What to work on: Take each line of the listing that has the string "Engineer" and report it.

[Start of section]

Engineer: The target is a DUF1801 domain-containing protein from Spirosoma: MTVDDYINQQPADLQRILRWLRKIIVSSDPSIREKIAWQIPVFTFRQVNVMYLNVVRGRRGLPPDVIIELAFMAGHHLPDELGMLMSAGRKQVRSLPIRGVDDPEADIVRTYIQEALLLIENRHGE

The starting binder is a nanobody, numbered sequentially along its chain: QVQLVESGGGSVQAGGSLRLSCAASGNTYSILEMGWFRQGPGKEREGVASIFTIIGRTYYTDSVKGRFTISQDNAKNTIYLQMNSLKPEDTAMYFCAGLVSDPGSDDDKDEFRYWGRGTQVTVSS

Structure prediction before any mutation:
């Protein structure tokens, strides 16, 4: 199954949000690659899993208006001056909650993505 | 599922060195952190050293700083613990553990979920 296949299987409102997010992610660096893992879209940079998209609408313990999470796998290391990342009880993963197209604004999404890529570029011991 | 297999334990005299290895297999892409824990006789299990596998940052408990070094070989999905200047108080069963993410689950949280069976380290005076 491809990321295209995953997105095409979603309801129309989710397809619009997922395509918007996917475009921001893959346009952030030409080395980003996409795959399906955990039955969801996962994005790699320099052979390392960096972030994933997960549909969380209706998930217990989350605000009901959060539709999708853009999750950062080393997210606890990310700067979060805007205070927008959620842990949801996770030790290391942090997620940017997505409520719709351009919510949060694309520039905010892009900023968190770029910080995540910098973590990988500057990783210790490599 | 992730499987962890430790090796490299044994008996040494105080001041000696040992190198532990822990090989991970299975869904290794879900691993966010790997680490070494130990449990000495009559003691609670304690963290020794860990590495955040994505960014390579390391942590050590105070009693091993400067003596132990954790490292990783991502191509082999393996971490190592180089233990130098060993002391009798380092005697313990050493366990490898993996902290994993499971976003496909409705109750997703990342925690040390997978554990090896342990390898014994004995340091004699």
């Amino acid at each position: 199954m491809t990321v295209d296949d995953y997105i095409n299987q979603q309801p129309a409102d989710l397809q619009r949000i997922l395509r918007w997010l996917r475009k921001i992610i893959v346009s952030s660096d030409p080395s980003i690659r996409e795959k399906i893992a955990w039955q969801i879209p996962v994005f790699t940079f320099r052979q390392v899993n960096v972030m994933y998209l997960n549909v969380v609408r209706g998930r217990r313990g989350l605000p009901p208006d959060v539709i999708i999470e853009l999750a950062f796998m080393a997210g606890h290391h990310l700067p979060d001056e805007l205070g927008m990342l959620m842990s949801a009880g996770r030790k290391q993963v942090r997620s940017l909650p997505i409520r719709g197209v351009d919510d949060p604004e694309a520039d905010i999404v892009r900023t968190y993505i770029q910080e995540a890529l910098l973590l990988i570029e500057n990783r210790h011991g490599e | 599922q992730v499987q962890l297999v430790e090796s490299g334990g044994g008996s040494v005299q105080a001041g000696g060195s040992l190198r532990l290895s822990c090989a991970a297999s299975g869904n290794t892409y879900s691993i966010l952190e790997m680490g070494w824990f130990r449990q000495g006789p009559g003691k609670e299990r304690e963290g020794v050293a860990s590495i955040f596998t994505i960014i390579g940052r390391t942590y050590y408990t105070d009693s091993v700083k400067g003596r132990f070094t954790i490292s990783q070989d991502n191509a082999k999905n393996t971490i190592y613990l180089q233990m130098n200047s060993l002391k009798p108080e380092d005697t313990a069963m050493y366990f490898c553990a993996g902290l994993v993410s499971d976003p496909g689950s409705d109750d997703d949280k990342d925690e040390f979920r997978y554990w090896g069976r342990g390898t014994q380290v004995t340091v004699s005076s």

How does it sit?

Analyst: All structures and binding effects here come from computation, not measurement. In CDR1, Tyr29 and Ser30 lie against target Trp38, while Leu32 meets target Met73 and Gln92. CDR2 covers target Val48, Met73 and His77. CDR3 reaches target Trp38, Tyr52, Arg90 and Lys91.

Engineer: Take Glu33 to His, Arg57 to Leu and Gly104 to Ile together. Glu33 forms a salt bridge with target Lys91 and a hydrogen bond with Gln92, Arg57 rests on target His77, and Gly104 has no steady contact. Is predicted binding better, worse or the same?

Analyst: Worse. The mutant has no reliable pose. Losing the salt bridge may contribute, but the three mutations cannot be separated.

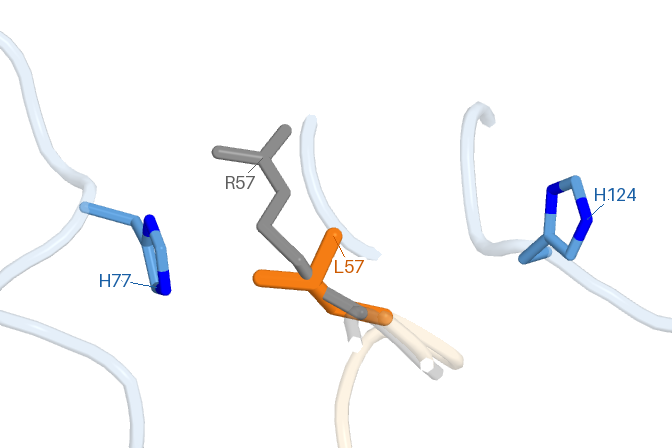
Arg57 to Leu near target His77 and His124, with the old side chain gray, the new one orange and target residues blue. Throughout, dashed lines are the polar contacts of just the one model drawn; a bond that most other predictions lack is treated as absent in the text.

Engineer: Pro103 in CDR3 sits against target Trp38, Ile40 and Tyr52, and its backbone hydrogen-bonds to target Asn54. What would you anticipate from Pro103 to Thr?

[End of section]

Response box:
Engineer: The target is a DUF1801 domain-containing protein from Spirosoma: MTVDDYINQQPADLQRILRWLRKIIVSSDPSIREKIAWQIPVFTFRQVNVMYLNVVRGRRGLPPDVIIELAFMAGHHLPDELGMLMSAGRKQVRSLPIRGVDDPEADIVRTYIQEALLLIENRHGE
Engineer: Take Glu33 to His, Arg57 to Leu and Gly104 to Ile together. Glu33 forms a salt bridge with target Lys91 and a hydrogen bond with Gln92, Arg57 rests on target His77, and Gly104 has no steady contact. Is predicted binding better, worse or the same?
Engineer: Pro103 in CDR3 sits against target Trp38, Ile40 and Tyr52, and its backbone hydrogen-bonds to target Asn54. What would you anticipate from Pro103 to Thr?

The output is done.